这类希望也是不少前辈寄托的。李济先生1934年《中国考古学之过去与将来》文,针对盗掘破坏及法令无效,提出“保存及研究”地下古物的“基本认识”,而且认为“并不是以见于国家法令为止,应该成为一种一切公民必须有的基本训练”[3]。李济是第一位在我国主持科学考古发掘的中国人,曾任中央古物保管委员会常委、中央博物院筹备主任,实为行业主要负责人。笔者细阅《李济文集》[4]和1943年《古物》[5]文得知,他对顶层设计多有系统论述,是学者中罕见的。2000年寄望我们的是宿白教授。在北京召开的“机遇与挑战:文化遗产保护与城市发展”国际大会上,他所做的主旨发言,当年刊于《中国名城》,特加图例后,转年在首期《文物》以《现代城市中古代城址的初步考查》[6]为题发表。文章最后一句:“希望各级领导积极支持、督导考古工作者要更多更快地进行这项工作,如再迟缓,现代的城市正在快速建设时期,很可能有些今天尚存的古代重要文化遗产就被铲平毁废了。”先生的学问确如大海,自不像小溪般喧嚣,但绝非不曾发出呐喊,他已尽考古学一代宗师之责。2018年他去世当天,笔者在一座谈会上向领导建议,将充其量不过几千处的已知古城址都公布为全国重点和省级文物保护单位;当月发表《心系城市考古与地下遗产的宿白师》文引述了他的希望,在《尽保城址论——何以像爱惜生命一样保护好城市历史文化遗产》[7]还提出,老房子都“应保尽保”了,各级领导完全应当发出号召“尽保”古城址。

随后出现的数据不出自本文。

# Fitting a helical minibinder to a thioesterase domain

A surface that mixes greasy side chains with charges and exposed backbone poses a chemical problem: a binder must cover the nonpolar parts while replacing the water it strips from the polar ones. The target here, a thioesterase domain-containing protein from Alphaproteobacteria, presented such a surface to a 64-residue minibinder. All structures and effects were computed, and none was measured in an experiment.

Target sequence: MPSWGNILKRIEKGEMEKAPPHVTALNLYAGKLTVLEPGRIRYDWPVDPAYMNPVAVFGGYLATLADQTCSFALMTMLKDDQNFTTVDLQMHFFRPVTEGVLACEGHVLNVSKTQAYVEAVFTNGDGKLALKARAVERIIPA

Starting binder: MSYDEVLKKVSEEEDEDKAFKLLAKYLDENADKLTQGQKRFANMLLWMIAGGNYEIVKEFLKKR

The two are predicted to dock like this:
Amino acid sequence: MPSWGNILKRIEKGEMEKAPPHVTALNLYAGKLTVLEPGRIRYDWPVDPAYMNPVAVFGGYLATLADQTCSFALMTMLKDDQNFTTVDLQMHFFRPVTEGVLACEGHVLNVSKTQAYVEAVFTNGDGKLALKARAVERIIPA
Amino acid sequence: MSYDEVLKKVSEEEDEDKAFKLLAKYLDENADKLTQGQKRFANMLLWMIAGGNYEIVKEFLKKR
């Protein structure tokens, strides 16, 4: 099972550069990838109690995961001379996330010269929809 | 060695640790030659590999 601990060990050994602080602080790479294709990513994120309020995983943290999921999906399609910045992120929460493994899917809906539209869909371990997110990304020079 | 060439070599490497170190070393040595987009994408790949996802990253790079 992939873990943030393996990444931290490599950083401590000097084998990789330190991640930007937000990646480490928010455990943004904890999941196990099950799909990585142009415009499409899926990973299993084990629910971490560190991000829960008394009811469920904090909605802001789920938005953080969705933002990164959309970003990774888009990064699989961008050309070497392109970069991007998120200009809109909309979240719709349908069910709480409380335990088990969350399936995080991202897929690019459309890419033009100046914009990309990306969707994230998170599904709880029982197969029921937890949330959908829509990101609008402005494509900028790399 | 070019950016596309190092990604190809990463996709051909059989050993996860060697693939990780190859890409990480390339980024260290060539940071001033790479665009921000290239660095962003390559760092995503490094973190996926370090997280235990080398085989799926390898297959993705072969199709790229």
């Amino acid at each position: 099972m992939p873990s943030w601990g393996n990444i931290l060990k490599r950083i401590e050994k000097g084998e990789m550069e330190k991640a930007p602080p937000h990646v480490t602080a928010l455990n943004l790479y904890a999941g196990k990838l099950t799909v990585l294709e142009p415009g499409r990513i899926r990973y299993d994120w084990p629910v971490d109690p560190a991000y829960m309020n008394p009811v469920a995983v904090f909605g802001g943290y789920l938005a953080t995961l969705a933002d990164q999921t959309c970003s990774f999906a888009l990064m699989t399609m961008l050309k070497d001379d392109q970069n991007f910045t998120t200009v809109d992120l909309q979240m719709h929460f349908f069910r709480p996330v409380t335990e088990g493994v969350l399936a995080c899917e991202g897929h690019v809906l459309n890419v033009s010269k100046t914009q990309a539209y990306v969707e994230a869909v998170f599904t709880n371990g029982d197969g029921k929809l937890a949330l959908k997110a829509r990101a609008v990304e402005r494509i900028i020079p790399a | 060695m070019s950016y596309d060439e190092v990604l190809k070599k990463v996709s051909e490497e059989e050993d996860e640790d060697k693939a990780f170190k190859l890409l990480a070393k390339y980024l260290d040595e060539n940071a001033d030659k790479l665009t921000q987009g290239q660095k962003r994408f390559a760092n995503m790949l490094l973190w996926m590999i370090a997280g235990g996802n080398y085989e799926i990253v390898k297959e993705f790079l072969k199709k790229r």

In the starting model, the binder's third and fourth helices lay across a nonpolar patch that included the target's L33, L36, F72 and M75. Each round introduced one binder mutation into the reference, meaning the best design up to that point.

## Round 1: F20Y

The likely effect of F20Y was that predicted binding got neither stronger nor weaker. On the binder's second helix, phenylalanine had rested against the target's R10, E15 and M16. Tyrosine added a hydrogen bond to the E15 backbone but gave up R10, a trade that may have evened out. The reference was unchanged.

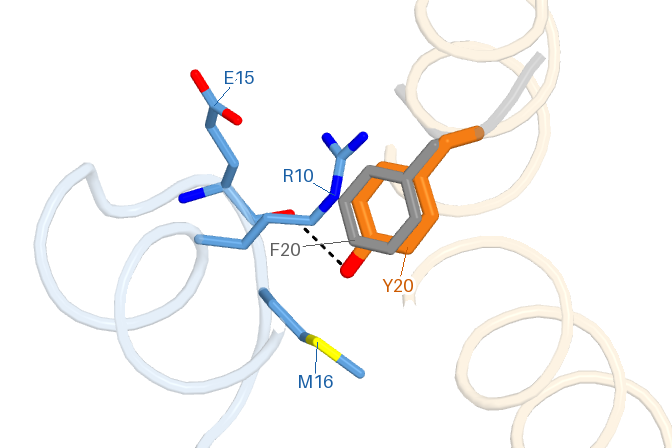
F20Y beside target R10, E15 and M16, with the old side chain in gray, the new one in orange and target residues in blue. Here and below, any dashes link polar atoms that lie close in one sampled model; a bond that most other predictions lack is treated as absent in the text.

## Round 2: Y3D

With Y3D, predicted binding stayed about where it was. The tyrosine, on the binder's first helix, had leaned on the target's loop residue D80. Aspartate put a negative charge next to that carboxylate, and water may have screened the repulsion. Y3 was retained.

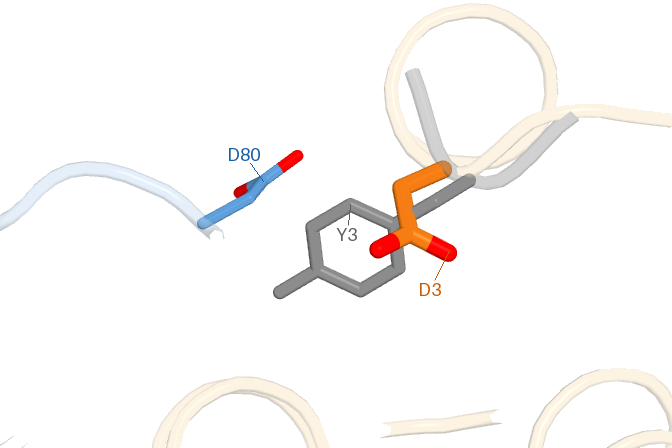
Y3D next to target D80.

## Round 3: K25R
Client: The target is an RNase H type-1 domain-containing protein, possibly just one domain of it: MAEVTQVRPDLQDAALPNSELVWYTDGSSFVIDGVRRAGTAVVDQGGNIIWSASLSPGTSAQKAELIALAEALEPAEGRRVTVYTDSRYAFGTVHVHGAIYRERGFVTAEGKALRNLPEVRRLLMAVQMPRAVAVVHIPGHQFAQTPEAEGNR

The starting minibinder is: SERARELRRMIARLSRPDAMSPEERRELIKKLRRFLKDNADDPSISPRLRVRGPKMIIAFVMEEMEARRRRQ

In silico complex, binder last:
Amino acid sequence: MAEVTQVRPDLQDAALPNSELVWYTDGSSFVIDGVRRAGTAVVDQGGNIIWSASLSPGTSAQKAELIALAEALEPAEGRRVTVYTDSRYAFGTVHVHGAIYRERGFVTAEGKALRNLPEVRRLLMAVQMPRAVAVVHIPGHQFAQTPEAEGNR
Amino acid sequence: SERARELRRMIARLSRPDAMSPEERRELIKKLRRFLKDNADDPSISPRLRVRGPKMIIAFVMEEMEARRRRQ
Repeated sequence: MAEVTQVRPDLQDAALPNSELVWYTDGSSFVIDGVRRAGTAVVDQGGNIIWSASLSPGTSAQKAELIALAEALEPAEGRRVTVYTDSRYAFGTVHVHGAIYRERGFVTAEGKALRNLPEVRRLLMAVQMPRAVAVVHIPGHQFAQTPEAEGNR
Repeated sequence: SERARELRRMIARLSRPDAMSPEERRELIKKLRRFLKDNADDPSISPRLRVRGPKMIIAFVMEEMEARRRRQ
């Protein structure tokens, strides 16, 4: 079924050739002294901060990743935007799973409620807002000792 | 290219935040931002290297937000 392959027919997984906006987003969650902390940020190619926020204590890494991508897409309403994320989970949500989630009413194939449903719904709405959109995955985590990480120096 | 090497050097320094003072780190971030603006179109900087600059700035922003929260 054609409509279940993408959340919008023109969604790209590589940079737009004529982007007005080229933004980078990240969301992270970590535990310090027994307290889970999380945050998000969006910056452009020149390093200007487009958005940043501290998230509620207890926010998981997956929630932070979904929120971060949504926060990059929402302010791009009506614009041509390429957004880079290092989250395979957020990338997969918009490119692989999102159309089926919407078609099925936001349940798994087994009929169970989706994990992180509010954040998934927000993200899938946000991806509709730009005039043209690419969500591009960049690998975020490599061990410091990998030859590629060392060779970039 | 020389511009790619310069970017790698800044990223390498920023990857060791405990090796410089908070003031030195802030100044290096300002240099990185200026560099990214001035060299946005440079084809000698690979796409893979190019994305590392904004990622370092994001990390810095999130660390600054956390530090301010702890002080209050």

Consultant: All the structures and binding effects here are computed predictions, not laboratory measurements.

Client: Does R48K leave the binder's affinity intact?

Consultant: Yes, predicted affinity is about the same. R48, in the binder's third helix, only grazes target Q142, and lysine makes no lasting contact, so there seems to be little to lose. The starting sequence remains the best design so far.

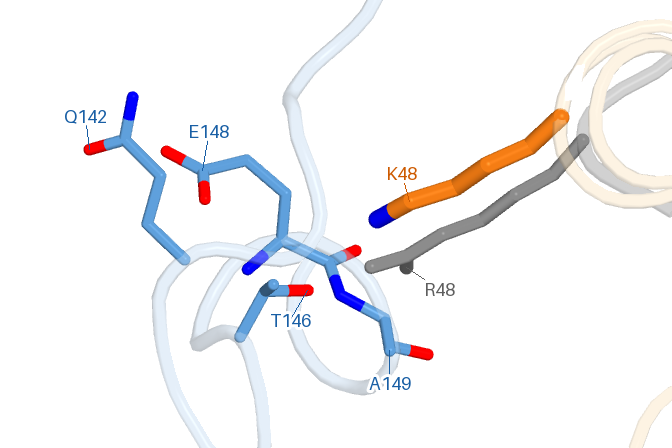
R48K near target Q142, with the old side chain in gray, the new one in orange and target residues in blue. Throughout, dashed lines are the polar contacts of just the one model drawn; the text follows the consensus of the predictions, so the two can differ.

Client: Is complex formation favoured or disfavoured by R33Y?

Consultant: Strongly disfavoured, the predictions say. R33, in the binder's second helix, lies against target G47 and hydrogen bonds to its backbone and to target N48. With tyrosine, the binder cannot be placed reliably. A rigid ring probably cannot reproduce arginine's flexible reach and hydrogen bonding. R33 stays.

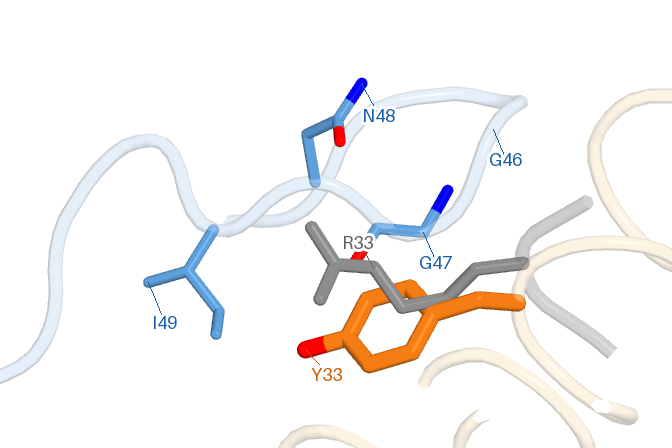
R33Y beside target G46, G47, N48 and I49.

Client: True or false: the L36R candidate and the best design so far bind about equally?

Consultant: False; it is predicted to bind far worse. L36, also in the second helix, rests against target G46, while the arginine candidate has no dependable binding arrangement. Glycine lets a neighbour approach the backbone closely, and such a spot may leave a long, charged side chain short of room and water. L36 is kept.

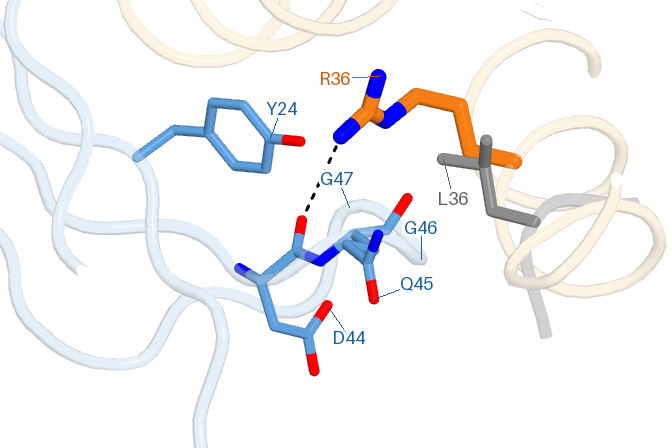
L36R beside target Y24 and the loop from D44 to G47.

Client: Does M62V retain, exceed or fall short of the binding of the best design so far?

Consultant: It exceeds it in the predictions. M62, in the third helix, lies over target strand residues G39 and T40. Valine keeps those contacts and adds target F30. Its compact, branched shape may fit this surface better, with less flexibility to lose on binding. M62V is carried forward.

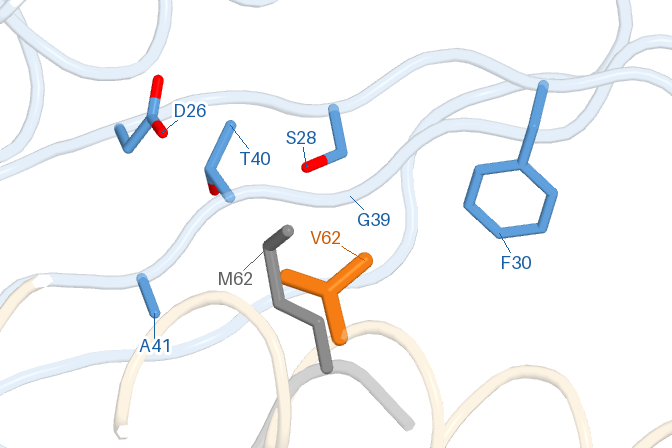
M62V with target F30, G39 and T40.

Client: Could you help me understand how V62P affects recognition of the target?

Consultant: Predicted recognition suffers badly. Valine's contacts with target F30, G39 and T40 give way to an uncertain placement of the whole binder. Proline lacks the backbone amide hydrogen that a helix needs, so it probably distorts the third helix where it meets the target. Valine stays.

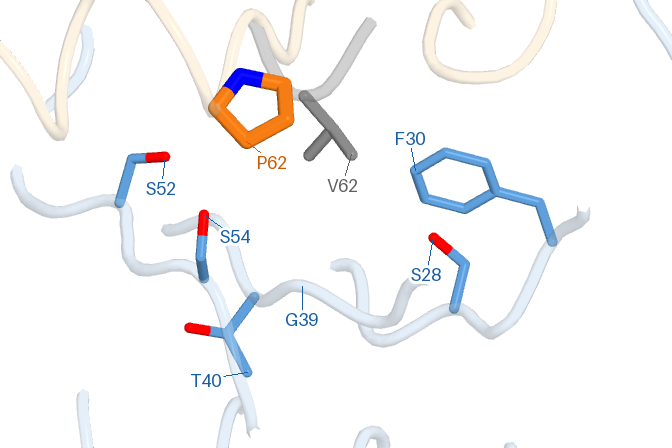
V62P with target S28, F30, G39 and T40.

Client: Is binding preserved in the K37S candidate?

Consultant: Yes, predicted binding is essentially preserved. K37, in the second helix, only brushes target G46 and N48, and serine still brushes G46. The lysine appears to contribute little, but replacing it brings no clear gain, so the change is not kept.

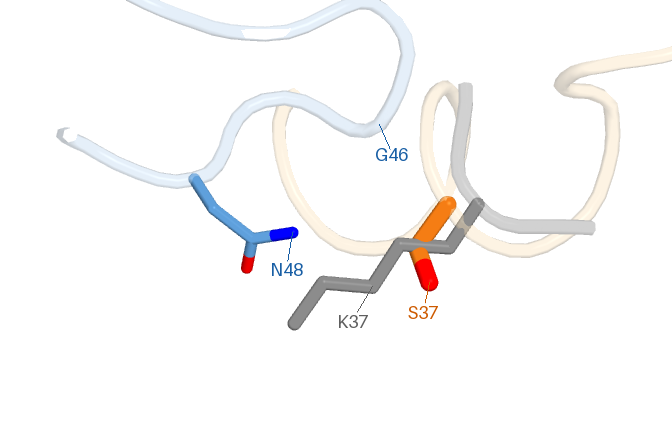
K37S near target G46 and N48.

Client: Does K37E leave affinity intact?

兑现前辈希望,虽已有法令,但远不是“为止”。以往有些法令,为视野宏阔、学贯中西的前辈所拟,绝非照搬他国,仍很值得参考。如1963年文化部《文物保护单位保护管理暂行办法》,主持制定者、文物局王书庄副局长1951年任职前为科学普及局领导,是物理学家。另一最可参考的“管理系统”是国际古迹遗址理事会《考古遗产保护与管理宪章》(以下称“洛桑宪章”)。笔者参加文物工作后能读到不少外国有关管理法规,大概要拜庄敏先生所赐。他是1952年中央考古训练班即“黄埔一期”学员,12月就调入文物局,当了裴文中先生的班主任助理,1984年任副局长。《庄敏同志生平》是1995年他去世时发送的,介绍他主持“翻译了一大批国际文博资料”。洛桑宪章能陪伴我们工作,要感谢考古学家李晓东先生领导的国家文物局法制处,1992年完成《国际保护文化遗产法律文件选编》,其中洛桑宪章是1990年10月才通过的,最晚出,真及时雨!
成立中国考古学会考古遗产专业委员会,功德无量,前景可期。蒙孙英民主任邀稿,笔者立马想到“考古遗产”为题的洛桑宪章,也想到前辈希望,觉得联系二者思索,都能增进理解和重视,所以贡献些这方面的体会。
一、 定义考古遗产
“我们的实践创新必须建立在历史发展规律之上,必须行进在历史正确方向之上。”[8]习近平总书记专题论述考古,把“各级党委(党组)和领导干部应该尽可能多地学习和掌握一些我国历史知识”的重要性,提至空前高度。创新必守正,所以“考古学是一门十分重要的学科”。厘清考古遗产是什么,保管好,当十分重要。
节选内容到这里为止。